Sure, people grumble about paying more for booze and smokes, but by and large, they go along with the tax hikes, budget after budget. Quebec has clearly figured that the same will be true if mandatory vaccination was also attached to the high price of a good time. Before you down that tray of shots, get your shot.

It has been fascinating to watch politicians at all levels trying out their various pitches to prod citizens toward vaccination queues. Everyone is trying to figure out where to use the carrot or how to wield a stick, in the popular parlance.

There was the contrast last week, for instance, between Conservative Leader Erin O’Toole and Prime Minister Justin Trudeau, which prompted rounds of commentary on political persuasion strategies.

O’Toole talked “accommodation” of the vaccine-hesitant, while Trudeau was accused of practising demonization, talking about how the unvaccinated were making vaccinated citizens angry.

Premiers such as Doug Ford in Ontario or Jason Kenney in Alberta are sticking more to the numbers, peppering their public remarks with all the stats on how the Omicron variant is toughest on the unvaccinated.

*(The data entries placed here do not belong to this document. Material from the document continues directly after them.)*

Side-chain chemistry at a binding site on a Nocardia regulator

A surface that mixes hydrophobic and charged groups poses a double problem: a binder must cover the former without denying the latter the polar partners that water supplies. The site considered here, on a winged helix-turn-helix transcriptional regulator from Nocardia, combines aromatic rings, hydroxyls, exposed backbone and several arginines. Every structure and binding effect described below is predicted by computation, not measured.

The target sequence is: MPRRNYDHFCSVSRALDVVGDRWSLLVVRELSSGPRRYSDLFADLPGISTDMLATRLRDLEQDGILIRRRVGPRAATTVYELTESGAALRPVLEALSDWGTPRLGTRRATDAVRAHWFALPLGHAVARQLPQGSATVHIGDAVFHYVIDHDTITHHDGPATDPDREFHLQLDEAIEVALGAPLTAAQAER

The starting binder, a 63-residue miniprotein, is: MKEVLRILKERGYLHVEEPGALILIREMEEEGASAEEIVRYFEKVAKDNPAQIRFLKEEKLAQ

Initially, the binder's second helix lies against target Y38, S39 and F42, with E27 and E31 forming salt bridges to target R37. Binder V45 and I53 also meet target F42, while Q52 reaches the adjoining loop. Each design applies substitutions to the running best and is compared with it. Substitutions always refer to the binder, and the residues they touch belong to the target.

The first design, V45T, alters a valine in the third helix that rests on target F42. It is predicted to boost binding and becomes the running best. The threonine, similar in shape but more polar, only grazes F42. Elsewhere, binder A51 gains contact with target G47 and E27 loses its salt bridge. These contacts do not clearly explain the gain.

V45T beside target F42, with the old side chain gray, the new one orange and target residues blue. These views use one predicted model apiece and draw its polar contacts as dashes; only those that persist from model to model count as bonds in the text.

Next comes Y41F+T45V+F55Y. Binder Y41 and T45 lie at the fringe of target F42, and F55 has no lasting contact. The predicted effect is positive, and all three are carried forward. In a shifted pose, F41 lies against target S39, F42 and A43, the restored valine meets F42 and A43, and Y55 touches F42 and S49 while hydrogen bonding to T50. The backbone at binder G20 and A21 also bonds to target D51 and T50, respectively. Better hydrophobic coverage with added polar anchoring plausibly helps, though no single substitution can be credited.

Before anyone gets too focused on what politicians should or shouldn’t be saying to increase vaccination rates, we might remember that their influence on the persuasion front is extremely limited. Even among the general public, very few people would leap out of their chairs to make a vaccination appointment because a politician said to do so. Among the vaccine hesitant, political lectures count for less than nothing: distrust of government goes hand in hand with distrust of what’s in the needle, as any glance at social media would tell you.

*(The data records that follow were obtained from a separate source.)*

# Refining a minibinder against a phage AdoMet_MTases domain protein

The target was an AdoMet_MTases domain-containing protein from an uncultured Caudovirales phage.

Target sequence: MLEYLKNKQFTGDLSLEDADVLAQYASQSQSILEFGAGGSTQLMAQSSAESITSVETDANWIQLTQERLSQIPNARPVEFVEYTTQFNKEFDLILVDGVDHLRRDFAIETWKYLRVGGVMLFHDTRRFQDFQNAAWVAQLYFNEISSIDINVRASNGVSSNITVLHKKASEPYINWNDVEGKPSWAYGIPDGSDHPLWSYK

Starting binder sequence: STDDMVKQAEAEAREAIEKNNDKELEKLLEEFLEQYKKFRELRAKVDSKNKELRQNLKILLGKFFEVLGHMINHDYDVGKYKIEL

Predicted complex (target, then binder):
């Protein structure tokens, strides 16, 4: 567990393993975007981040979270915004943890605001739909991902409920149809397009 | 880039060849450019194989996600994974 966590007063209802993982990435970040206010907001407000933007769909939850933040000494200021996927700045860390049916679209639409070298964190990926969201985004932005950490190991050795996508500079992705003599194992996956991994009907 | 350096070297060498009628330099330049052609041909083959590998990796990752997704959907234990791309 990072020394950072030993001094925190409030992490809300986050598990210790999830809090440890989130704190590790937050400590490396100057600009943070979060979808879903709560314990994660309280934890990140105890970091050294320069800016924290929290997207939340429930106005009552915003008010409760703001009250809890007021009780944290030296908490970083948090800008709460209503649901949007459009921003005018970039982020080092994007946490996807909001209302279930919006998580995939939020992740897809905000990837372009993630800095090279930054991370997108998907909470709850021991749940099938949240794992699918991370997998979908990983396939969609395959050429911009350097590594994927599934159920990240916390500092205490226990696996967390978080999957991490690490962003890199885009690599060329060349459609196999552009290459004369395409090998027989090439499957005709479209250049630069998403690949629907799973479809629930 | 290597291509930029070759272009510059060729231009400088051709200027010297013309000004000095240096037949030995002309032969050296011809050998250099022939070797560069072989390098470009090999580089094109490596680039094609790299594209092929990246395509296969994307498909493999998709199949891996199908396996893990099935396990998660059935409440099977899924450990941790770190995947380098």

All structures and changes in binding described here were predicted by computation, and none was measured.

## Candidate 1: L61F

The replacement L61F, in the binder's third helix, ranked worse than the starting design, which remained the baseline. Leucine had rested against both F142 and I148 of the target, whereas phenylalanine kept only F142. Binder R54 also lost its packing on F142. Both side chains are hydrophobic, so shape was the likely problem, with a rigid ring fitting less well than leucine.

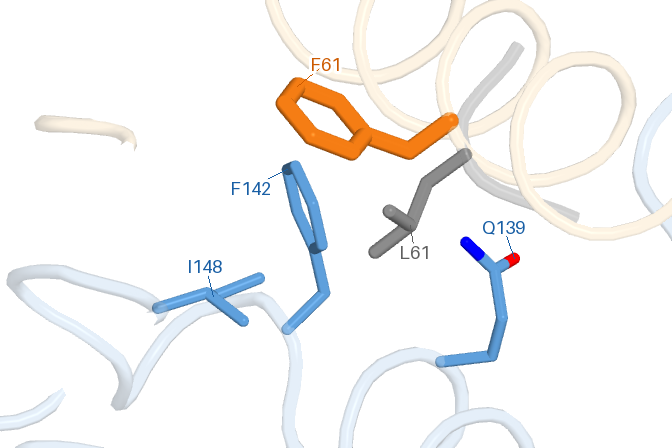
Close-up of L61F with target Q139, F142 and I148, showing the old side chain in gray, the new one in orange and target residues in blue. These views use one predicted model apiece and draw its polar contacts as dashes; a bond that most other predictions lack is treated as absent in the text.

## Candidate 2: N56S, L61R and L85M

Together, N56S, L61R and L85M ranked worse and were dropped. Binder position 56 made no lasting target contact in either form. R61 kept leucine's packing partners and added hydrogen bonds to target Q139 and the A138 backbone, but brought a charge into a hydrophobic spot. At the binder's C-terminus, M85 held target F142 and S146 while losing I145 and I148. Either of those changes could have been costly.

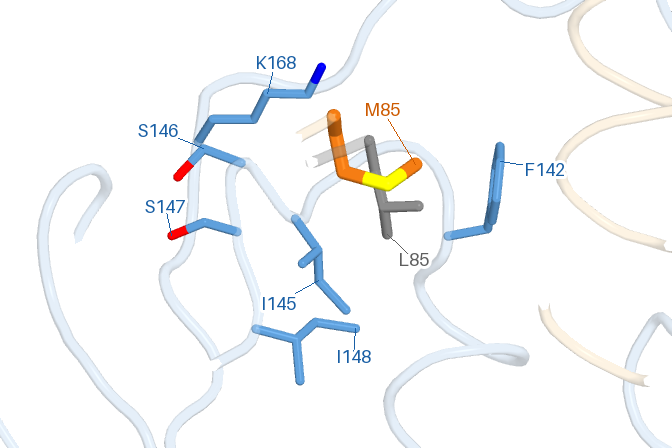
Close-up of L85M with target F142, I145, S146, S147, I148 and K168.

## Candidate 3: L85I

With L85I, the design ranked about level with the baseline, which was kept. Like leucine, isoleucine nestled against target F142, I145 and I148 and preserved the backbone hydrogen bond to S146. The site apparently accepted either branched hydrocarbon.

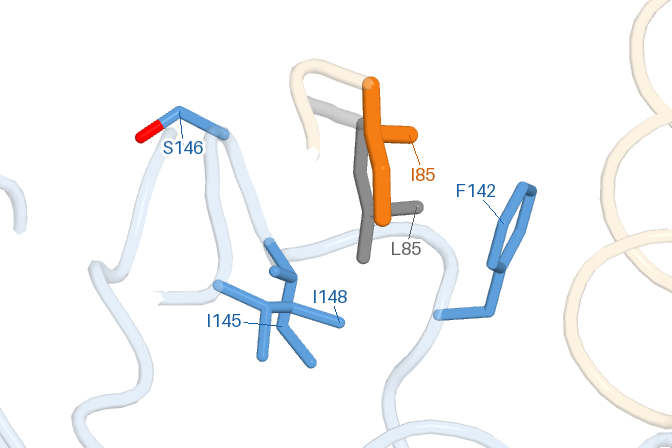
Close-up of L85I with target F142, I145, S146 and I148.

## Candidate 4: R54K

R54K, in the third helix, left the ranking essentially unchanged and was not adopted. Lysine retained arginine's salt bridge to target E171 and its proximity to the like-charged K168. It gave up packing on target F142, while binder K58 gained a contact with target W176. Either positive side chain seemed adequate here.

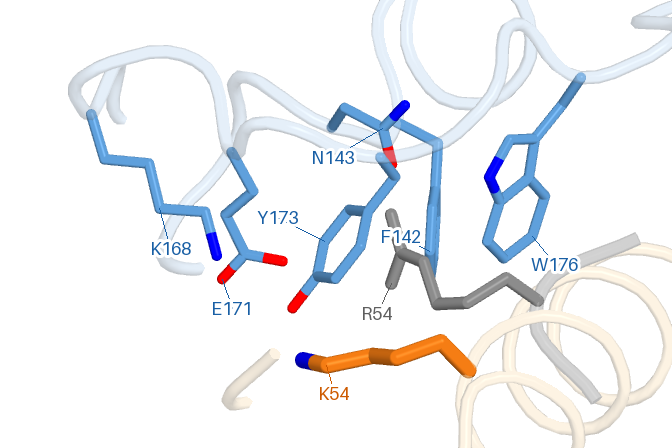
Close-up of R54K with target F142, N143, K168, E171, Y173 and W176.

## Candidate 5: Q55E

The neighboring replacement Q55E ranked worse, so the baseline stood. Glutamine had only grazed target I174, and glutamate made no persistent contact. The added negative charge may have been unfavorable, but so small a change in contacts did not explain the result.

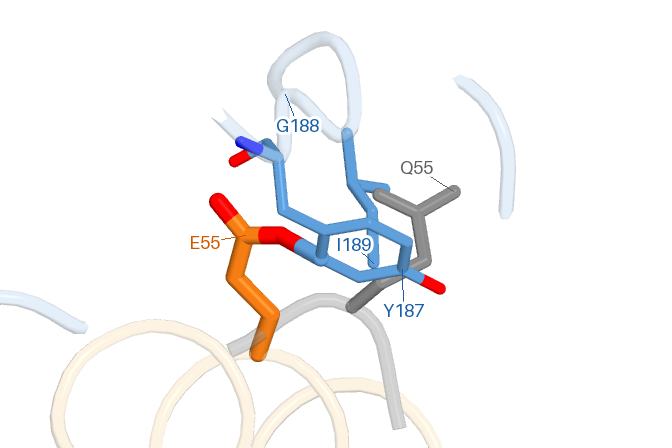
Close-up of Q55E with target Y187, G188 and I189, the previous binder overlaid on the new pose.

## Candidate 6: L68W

Not all the hesitancy revolves around hostility to authority or science, though. Trudeau did aim some of his arguments last week at people who may worry at the reaction they would get if they’re only showing up now for their first shot. No one’s going to shame you, the prime minister said.

“I can tell you that that front-line health worker who’s giving you your first dose of the vaccine, even now in January 2022, will be immensely pleased to be able to give you that first dose of vaccine even today, because they’d much rather be giving you an injection of vaccine than intubating you in an ICU,” the prime minister said.

The fact that Trudeau zeroed in on this potential obstacle to getting vaccinated — fear of shame, being outed as a procrastinator — told me that there has to be some research here on what’s going on within that 15 per cent of the population that hasn’t yet had a first shot.

Quebec’s experiment, from early reports, found its mark among this group. Health Minister Christian Dubé reported on Friday that appointments for first doses had increased from 1,500 per day to more than 6,000 — even before the mandatory vaccination requirement kicked in for alcohol and cannabis stores.

People will debate whether this measure is a carrot or a stick. What’s more intriguing, at least to me, is whether Quebec and other governments are using what they have learned from other government-citizen transactions — taxation for instance — to close the deal on getting the population vaccinated. For now, sin taxes have been turned into a pandemic virtue: that’s as good a reason as any for shots all around.